Cash accounting has allowed Democrats and Republicans alike to claim “balanced budgets” year in and year out for the state, Chicago and most other municipalities. Sure, there is reporting every year about a billion or two dollars patched over with short term gimmicks, but that’s quibbling compared to the bigger, persistent problem of built-in structural imbalances that cash budgets ignore.

The result, for example, is that Illinois has actually lost over $15 billion dollars on average for the last ten years even as politicians and most of the press claimed “balanced budgets” in each of those years. It’s a similar story for Chicago and most of our towns and cities.

It’s not unique to Illinois. Cash budget accounting is common for governments around the country, though Illinois politicians have abused it far more than most.

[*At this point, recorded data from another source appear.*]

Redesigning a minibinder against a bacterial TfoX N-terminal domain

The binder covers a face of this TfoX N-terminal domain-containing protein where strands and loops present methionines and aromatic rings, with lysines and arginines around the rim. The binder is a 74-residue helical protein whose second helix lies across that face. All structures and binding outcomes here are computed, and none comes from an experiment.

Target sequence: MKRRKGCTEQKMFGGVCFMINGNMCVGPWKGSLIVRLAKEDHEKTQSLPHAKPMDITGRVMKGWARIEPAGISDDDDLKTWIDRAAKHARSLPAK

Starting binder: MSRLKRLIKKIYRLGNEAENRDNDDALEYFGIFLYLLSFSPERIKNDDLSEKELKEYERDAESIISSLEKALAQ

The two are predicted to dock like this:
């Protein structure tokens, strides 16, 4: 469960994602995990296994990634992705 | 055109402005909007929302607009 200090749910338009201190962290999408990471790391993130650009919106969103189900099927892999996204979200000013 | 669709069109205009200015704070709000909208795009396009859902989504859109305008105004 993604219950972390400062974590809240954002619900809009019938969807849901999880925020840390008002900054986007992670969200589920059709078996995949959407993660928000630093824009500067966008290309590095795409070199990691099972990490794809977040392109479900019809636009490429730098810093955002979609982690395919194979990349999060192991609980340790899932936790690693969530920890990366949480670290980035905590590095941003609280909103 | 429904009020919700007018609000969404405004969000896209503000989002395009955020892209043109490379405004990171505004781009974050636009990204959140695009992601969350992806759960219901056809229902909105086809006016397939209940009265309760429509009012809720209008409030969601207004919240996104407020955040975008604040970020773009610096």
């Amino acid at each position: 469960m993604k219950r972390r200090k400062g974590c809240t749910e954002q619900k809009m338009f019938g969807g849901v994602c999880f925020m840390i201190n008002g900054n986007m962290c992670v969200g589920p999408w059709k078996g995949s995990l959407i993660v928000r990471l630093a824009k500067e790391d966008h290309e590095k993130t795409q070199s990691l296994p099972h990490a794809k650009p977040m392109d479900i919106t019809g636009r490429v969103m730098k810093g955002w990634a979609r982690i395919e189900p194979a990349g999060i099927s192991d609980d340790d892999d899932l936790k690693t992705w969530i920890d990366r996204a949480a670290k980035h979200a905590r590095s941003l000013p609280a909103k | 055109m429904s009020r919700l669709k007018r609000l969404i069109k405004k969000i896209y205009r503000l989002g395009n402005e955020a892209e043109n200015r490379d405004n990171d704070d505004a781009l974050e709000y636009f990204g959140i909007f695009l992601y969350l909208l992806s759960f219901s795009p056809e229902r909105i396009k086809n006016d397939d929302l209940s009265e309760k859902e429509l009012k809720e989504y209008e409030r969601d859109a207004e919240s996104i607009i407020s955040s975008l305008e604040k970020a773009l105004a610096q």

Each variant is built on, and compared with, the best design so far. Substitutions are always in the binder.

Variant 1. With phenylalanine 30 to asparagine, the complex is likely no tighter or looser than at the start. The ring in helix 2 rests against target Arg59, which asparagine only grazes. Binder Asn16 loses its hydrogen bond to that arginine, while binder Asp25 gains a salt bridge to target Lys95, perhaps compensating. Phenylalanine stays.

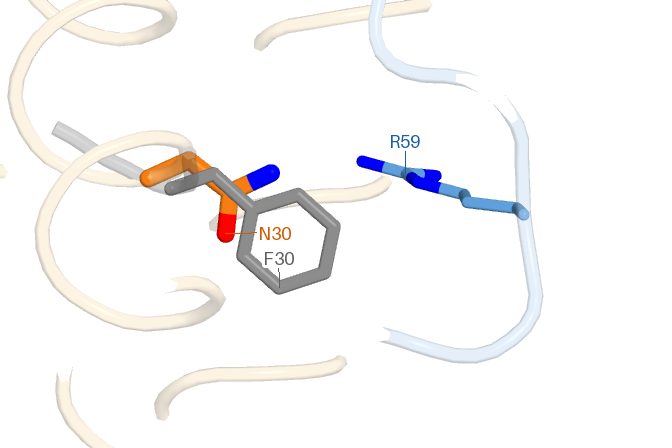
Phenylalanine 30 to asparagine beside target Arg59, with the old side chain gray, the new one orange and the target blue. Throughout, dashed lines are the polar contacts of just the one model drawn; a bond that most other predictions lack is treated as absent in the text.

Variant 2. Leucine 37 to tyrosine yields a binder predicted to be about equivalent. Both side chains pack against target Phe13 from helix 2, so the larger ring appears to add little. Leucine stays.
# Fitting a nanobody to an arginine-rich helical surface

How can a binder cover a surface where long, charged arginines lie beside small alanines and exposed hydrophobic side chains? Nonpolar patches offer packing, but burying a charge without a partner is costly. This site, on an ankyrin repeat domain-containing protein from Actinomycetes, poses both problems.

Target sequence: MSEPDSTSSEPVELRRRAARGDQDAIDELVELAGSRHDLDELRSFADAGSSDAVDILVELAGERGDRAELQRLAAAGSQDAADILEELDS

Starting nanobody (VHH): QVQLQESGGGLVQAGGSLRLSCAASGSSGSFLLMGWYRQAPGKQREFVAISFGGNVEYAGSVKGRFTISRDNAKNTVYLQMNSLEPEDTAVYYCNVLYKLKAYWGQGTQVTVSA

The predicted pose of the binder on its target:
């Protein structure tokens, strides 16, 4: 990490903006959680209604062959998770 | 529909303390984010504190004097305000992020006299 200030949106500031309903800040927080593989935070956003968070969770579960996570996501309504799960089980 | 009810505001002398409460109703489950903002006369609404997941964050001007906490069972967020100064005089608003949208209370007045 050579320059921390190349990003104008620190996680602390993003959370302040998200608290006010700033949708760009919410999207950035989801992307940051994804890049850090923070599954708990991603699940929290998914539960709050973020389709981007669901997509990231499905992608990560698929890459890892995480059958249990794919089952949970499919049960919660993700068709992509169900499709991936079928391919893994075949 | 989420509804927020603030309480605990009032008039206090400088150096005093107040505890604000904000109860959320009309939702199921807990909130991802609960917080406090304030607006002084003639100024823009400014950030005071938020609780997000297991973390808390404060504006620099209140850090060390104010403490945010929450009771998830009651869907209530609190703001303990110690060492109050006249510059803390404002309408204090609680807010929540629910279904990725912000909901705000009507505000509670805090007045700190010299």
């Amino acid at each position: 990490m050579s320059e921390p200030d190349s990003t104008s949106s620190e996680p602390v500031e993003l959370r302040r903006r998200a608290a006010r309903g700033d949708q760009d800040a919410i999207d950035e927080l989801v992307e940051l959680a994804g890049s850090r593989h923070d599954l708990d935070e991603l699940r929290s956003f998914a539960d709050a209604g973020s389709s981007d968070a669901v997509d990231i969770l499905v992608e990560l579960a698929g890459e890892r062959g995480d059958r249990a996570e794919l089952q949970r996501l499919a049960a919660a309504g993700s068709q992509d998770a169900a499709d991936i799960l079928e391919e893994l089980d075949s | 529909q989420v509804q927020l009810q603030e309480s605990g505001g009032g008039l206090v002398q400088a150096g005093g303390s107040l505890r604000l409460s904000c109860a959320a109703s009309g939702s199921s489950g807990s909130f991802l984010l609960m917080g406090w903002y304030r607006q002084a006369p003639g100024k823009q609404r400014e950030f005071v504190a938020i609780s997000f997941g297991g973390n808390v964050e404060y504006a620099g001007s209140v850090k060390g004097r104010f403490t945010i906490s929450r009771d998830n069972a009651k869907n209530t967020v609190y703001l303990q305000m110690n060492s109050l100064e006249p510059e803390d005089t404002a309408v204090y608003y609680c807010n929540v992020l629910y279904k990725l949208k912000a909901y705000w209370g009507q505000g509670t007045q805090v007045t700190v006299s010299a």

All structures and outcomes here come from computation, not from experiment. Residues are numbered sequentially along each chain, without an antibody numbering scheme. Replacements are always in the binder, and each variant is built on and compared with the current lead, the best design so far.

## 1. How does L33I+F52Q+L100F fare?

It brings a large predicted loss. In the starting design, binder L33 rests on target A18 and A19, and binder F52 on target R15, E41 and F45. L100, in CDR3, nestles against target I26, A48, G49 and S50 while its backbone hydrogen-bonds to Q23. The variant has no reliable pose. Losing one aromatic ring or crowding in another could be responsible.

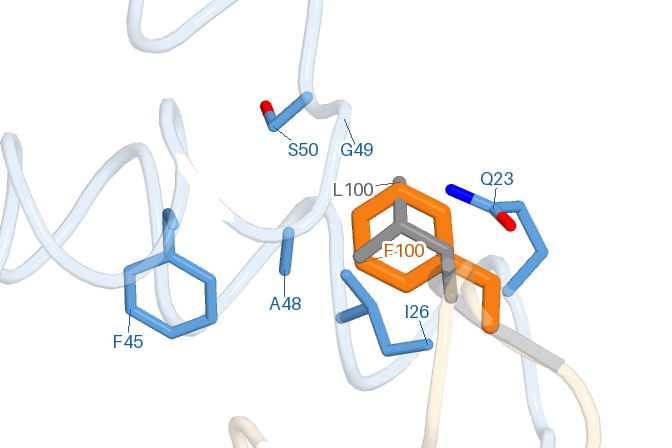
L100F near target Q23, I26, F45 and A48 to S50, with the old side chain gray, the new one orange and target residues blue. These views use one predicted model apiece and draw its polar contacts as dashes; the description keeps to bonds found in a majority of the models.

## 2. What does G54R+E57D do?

This is a key reason why Illinois voters have been asleep at the switch while their governments sank into crisis. Few know about the issue, as well as most reporters and politicians.

If you are still confused, see the simple, short video linked here from Truth in Accounting, a Northbrook-based nonprofit.

Now, GASB will be holding hearings on the proposed changes to its standards that supposedly would address the problem. The trouble is, those changes don’t really help and would obscure the problem.

GASB has also taken written comments. I submitted mine, which are reproduced below.

The solution is called accrual accounting, which adds in growing debts and excludes income that isn’t really income. GASB is claiming their changes would be a move toward some form of partial accrual accounting, but critics say that’s bluster, covering up the same old problem.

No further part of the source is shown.